▶ _Exercise goal_
Your reply should consist only of the lines from the one holding "In CDR-H1, S28" to the last line of the data below, written out exactly and without pictures.

▶ _Data extract_
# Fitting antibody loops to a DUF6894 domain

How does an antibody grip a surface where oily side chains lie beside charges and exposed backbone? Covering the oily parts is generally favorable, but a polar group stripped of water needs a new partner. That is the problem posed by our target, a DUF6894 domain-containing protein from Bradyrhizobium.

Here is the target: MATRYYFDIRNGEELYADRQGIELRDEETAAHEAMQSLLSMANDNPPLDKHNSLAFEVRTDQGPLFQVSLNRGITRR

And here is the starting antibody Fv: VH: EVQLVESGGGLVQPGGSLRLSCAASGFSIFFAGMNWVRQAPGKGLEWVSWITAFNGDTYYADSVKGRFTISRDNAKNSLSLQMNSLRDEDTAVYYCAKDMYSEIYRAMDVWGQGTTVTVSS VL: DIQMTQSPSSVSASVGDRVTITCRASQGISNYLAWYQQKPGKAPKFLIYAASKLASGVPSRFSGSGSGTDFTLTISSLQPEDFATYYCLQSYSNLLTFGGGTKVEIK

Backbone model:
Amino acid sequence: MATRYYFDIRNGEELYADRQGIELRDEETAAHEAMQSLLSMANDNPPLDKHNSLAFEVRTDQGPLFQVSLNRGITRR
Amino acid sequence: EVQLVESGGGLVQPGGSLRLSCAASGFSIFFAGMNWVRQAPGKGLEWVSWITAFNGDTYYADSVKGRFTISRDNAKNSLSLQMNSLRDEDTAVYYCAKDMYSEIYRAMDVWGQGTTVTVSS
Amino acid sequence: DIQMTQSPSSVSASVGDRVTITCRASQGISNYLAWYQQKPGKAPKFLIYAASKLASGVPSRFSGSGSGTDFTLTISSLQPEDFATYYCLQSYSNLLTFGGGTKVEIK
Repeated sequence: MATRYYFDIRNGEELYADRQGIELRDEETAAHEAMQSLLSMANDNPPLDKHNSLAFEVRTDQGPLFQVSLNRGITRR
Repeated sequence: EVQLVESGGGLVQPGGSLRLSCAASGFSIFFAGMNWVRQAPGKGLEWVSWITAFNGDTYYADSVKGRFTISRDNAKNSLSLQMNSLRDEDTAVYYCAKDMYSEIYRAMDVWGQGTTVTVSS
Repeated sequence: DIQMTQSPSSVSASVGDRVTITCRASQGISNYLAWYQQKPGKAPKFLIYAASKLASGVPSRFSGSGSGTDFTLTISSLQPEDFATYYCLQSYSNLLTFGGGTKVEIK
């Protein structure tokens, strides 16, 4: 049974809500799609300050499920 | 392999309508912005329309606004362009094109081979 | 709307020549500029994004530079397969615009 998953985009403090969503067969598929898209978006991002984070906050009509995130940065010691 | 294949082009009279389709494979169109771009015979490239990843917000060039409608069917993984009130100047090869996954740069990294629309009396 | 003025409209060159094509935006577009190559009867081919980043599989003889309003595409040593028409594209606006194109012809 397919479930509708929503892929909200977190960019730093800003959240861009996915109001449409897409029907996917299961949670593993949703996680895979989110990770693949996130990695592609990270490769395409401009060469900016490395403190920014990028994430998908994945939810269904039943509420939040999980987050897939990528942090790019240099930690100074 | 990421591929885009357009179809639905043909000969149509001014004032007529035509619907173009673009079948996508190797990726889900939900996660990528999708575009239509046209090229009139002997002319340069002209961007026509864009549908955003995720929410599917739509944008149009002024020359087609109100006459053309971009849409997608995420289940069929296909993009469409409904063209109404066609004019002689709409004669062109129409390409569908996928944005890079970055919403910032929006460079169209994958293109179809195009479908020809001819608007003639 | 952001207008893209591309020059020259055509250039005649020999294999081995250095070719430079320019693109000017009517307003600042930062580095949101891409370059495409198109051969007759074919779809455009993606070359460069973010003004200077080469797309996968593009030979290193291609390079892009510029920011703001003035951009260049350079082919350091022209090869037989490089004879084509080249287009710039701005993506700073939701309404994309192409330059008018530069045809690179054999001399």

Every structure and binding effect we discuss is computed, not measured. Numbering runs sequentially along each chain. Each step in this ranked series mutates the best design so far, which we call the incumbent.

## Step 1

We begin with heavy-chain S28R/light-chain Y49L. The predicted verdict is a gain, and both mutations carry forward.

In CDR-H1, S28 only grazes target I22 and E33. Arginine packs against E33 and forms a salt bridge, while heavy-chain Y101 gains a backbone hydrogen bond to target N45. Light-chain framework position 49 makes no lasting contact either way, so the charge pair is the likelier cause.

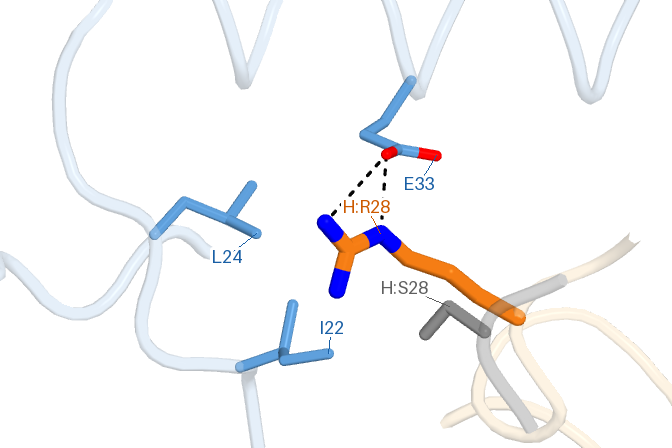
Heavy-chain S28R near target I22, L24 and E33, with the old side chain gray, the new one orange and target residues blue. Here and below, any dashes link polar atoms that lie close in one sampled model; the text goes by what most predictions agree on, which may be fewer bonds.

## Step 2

▶ _Reply_
In CDR-H1, S28 only grazes target I22 and E33. Arginine packs against E33 and forms a salt bridge, while heavy-chain Y101 gains a backbone hydrogen bond to target N45. Light-chain framework position 49 makes no lasting contact either way, so the charge pair is the likelier cause.

Heavy-chain S28R near target I22, L24 and E33, with the old side chain gray, the new one orange and target residues blue. Here and below, any dashes link polar atoms that lie close in one sampled model; the text goes by what most predictions agree on, which may be fewer bonds.

## Step 2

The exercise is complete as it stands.